**RECORDS SUPPLIED**

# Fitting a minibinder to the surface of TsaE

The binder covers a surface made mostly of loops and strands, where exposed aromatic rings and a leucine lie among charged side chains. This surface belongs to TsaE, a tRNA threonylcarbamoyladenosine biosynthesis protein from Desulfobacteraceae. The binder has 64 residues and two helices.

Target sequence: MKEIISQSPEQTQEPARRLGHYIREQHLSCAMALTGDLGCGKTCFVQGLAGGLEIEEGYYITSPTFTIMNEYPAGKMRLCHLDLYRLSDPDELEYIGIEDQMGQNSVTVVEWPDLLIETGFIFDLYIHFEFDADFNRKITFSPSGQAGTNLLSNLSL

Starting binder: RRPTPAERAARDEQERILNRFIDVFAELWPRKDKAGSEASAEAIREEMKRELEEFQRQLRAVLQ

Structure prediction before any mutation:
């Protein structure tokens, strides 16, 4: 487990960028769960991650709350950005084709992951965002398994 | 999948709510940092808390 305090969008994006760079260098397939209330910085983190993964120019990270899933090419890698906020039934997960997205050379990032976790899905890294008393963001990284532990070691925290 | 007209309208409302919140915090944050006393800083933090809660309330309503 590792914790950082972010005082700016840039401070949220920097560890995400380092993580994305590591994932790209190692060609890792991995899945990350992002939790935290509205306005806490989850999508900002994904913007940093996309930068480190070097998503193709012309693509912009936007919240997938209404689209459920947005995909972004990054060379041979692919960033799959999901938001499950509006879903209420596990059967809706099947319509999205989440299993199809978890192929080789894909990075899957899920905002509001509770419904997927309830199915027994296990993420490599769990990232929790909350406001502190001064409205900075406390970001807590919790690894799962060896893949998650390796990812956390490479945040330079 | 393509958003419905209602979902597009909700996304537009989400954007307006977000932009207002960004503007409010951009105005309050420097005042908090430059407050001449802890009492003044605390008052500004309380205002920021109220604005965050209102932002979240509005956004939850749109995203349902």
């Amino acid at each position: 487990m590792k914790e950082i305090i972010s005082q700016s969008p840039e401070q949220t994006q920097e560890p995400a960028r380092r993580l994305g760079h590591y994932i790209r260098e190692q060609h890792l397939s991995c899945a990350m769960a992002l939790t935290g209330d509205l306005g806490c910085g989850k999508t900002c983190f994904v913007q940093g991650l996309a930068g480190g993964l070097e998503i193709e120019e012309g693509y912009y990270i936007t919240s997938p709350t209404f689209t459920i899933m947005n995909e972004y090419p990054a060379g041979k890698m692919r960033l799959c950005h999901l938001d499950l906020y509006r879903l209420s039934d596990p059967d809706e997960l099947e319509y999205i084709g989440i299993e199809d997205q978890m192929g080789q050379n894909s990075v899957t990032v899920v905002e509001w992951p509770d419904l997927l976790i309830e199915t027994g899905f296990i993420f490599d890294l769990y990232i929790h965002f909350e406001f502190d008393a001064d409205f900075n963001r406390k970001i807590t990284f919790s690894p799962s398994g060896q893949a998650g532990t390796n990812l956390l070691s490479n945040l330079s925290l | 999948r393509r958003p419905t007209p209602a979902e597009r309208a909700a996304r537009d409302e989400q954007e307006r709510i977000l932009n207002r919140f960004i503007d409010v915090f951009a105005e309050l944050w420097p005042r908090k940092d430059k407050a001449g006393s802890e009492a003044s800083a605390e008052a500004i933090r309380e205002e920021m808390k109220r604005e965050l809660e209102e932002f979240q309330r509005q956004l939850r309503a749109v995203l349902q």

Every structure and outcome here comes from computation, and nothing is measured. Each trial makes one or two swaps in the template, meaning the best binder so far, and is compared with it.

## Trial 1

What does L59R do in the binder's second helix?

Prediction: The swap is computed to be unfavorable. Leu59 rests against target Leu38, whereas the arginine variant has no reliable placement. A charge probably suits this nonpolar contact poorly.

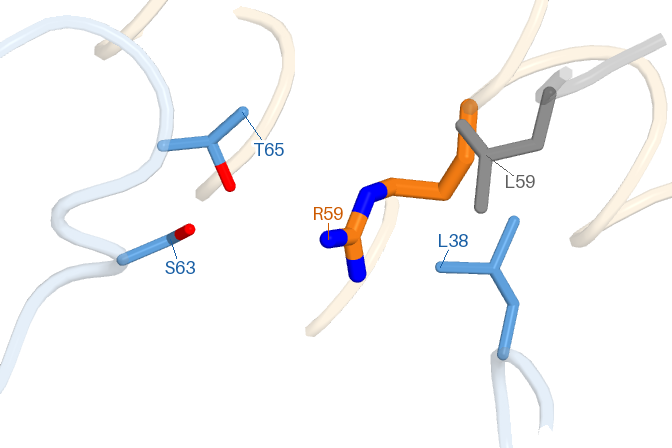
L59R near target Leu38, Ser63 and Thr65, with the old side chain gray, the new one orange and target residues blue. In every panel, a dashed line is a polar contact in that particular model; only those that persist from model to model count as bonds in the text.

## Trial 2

**WORK REQUEST**
Which lines run from the one containing "L59R near target" through the end of the material? Output exactly those lines and no others.

**REPLY**
L59R near target Leu38, Ser63 and Thr65, with the old side chain gray, the new one orange and target residues blue. In every panel, a dashed line is a polar contact in that particular model; only those that persist from model to model count as bonds in the text.

## Trial 2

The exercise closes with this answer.